Q: Aside from the basic difference in languages, do you experience a lot of problems when you're dealing with distinctly Japanese cultural points or cultural references?

A: Oh yes. And a lot of the problem lies with the basic expectations of the gameplayer. Japanese RPGs come from a textual background; from short stories, Manga and novels. In Japanese literature, typically, the need for a strong beginning, middle, and end is not that great. The Japanese tend to savor the episodic elements of an adventure; brief jaunts off on sidequests which bear no relation to the main game are welcomed in Japan, but here in the US - and I guess in Europe too - players tend to react like 'Now what was all that for? What a waste of time!'. So in some ways it's difficult to translate a game that was designed for the Japanese market because the gameplayers themselves are very different - it's not just that they speak a different language.
 
Over-use of voices that accompany attacks in games, and as a subset any really annoying voice acting that comes with those characters. I just won't buy the game if I see it anywhere.
 
Lack of Windowed mode. My desk is too small/my monitor too big to make full screen playable if i want to use a keyboard (as I find it hard to focus on the full screen) plus I like to keep an eye of things while playing.
 
The “Tank-DamageDealer-Healer”-System in MMOs
I've always thought it one of the sadder realities in gaming that Pokemon would easily make the greatest MMO of all time if converted to realtime battles and given a detailed world with Pokemon in the wild with all their unique behaviors and whatnot. I mean, just the first part of realtime battles would be incredible with the system they have, but the world would be incredibly immersive and unique.

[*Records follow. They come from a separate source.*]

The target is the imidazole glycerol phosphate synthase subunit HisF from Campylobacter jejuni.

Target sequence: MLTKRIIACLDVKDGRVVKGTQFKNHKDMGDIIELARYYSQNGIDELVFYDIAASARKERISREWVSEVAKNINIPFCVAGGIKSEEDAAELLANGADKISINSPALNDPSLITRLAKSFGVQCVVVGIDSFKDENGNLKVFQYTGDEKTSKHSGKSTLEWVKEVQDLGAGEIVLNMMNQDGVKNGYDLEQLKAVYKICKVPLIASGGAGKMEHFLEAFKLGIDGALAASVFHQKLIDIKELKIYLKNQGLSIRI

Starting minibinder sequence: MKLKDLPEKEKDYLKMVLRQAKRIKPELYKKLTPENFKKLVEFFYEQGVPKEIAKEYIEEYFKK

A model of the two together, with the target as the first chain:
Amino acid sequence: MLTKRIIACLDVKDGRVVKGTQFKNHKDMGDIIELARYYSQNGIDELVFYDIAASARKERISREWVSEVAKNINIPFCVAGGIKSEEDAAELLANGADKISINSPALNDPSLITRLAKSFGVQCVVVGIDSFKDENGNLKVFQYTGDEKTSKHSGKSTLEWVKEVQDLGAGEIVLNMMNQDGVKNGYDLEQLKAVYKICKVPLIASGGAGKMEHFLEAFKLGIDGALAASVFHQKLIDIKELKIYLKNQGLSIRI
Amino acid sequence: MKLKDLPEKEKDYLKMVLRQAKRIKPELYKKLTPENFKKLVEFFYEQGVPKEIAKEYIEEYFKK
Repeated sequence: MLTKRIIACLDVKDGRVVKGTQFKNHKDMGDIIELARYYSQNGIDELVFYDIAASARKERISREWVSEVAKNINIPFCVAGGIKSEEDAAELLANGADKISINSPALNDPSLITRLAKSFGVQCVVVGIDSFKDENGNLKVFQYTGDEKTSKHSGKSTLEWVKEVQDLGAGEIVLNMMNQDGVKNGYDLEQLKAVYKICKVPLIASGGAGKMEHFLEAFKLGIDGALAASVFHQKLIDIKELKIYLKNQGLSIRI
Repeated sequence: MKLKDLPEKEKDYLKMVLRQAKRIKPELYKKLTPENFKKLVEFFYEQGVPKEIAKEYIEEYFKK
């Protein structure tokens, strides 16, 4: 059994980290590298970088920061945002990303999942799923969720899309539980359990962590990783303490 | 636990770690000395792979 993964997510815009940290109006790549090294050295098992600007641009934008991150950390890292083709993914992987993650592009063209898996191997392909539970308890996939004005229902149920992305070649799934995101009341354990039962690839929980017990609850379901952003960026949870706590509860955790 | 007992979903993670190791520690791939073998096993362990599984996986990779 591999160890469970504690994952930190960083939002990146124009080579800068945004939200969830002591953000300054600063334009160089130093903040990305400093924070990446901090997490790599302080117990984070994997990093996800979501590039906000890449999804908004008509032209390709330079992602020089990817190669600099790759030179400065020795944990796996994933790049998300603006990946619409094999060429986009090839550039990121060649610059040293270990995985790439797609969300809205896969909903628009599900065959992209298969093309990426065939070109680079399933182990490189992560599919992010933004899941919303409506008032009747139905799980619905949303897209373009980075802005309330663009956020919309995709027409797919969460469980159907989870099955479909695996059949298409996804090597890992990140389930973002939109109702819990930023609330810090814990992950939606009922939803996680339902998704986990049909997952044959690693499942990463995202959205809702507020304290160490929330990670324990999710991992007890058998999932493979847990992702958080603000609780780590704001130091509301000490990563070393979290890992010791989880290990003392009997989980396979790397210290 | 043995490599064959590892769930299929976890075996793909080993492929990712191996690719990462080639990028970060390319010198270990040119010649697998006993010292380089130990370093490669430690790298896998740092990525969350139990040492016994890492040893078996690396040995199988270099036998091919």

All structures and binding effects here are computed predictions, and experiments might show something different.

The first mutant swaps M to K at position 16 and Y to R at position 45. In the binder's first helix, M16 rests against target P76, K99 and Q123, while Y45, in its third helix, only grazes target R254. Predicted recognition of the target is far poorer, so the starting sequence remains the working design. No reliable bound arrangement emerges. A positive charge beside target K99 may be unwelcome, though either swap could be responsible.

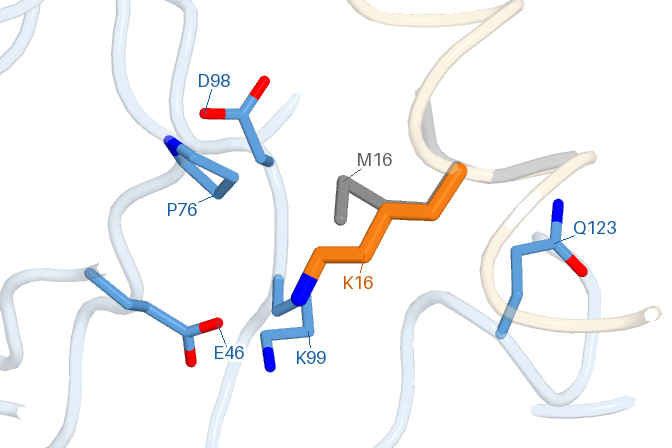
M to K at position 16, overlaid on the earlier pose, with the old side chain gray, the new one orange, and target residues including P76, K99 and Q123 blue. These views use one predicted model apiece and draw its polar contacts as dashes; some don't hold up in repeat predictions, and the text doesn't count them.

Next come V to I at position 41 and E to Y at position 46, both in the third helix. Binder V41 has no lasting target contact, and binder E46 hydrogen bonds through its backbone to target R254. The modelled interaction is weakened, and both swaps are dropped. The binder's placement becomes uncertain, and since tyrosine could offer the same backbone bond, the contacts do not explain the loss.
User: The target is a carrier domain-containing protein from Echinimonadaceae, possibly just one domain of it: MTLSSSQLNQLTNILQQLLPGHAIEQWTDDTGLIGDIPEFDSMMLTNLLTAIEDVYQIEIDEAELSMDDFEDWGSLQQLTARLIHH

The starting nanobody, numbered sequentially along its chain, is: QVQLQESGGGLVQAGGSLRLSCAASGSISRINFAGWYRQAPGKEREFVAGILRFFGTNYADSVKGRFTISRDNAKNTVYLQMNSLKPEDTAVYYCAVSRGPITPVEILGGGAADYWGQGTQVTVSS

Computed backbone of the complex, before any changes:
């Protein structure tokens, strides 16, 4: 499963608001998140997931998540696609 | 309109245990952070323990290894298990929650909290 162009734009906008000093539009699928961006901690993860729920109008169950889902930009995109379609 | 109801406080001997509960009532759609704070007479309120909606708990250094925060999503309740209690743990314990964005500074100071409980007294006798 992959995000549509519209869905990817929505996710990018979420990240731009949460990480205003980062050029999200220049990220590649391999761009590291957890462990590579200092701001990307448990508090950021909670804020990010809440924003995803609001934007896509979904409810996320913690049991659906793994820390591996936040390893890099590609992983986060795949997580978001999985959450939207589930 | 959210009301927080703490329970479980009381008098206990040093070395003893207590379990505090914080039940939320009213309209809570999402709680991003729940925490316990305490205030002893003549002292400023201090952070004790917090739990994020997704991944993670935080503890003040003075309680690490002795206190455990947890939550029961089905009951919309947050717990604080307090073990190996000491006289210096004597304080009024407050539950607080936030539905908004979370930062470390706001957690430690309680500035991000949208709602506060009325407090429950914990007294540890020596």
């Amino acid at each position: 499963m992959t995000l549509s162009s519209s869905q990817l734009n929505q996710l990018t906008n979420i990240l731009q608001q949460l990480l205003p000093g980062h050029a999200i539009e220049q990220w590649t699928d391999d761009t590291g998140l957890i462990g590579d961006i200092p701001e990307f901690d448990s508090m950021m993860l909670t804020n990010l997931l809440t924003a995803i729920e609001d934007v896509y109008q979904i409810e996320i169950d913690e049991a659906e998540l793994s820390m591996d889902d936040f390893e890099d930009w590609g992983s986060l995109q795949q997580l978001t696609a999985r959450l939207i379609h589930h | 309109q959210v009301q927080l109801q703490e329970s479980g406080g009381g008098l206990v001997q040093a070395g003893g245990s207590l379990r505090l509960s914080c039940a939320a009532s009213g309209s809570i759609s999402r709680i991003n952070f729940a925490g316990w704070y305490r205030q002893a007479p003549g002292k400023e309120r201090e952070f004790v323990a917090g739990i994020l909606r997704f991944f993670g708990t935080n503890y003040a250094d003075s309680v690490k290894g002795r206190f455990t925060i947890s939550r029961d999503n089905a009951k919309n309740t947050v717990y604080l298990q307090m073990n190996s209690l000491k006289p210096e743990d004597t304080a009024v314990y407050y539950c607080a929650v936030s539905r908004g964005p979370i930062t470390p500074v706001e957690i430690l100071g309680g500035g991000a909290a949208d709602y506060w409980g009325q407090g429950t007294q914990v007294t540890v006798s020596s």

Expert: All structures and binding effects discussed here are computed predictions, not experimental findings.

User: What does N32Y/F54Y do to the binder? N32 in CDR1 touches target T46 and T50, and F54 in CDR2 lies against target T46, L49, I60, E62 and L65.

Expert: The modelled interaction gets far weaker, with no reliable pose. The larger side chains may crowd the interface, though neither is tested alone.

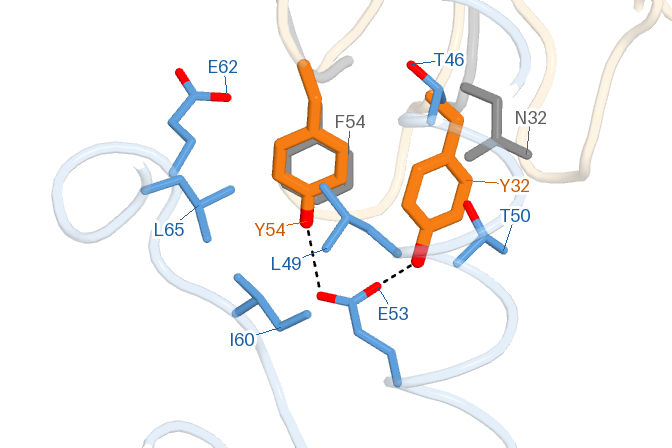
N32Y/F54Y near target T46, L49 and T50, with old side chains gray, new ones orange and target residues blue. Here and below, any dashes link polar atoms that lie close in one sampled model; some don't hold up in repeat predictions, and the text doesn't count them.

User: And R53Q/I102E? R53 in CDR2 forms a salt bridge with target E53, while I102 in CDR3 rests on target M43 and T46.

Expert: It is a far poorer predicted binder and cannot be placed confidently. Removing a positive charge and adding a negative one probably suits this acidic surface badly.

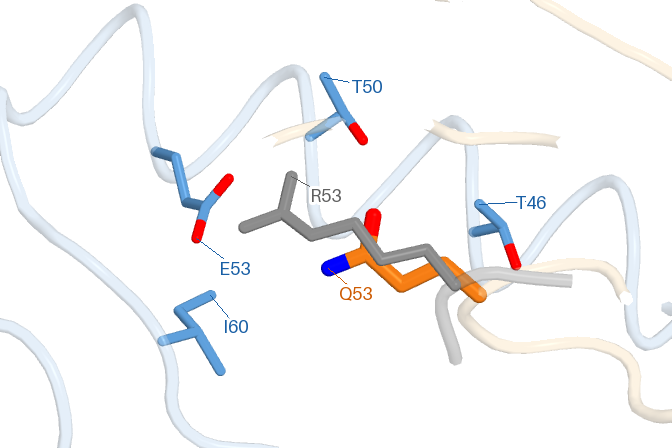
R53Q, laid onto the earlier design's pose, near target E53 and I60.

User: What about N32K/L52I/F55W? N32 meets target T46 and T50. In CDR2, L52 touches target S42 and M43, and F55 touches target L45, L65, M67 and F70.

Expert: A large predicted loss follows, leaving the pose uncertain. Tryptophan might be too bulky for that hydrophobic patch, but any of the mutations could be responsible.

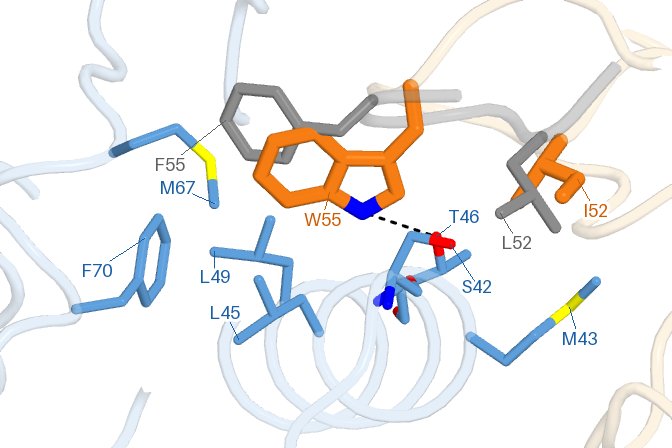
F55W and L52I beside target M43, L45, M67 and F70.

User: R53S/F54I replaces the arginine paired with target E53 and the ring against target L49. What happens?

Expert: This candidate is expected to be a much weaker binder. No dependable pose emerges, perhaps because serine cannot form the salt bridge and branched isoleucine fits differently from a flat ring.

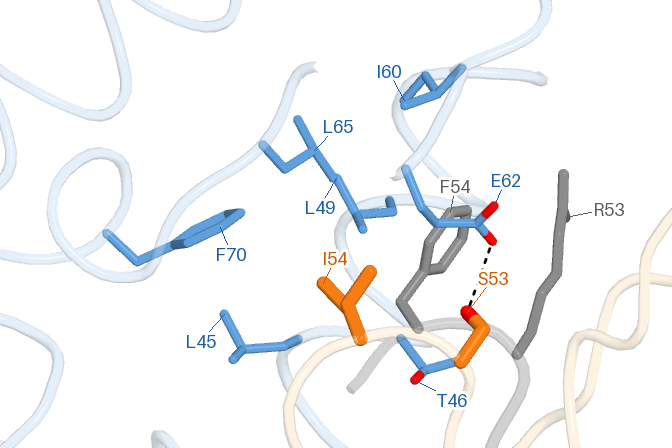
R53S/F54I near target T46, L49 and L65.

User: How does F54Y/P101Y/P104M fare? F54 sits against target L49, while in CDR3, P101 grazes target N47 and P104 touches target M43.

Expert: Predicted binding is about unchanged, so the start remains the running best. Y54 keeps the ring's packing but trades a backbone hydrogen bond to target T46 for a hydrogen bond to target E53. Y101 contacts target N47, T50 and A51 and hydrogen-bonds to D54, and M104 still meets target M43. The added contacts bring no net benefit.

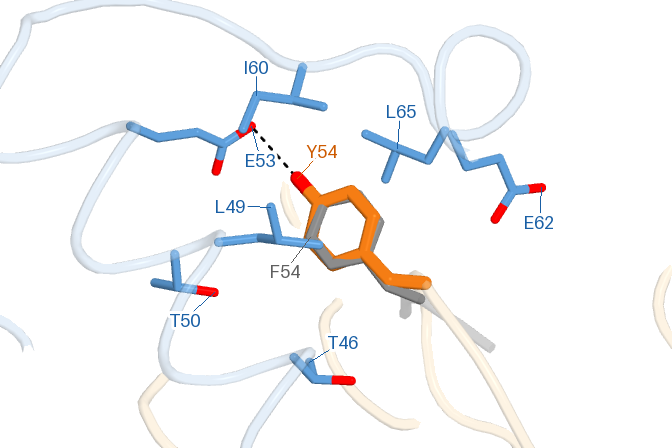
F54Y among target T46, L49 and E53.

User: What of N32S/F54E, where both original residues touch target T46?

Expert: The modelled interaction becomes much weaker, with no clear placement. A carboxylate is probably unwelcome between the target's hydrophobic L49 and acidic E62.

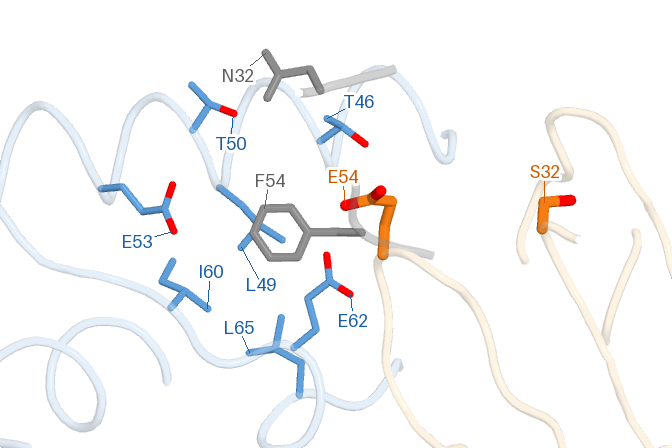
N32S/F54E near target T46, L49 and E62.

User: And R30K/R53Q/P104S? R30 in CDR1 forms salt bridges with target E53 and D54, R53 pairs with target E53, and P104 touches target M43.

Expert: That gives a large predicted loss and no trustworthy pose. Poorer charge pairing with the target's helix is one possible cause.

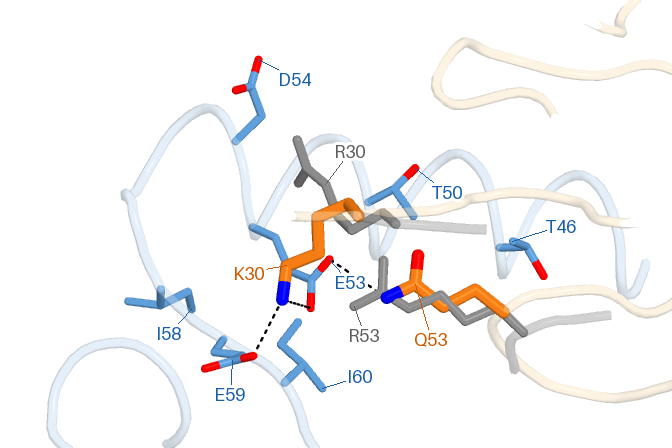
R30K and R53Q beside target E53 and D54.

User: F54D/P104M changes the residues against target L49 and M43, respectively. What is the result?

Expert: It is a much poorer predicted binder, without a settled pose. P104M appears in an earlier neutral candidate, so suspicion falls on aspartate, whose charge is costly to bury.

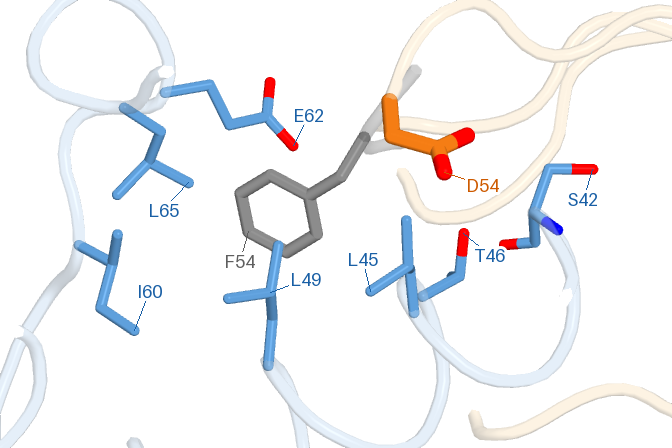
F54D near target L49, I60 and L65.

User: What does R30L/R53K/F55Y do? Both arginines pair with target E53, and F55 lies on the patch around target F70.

That said, you mentioning this reveals another issue in MMOs, that every challenging battle is either a swarm or a massive beast. Where are the small tactical teams? Something that actually requires observing carefully and responding to weird stuff they do? Something that uses creative status effects, not just the inverse of buffs?

To much space in MMOs
I know what you're getting at, but about that second screenshot, you need a lot of room to put your awesome hero powers into practice. I didn't mind the space at all in Champions Online.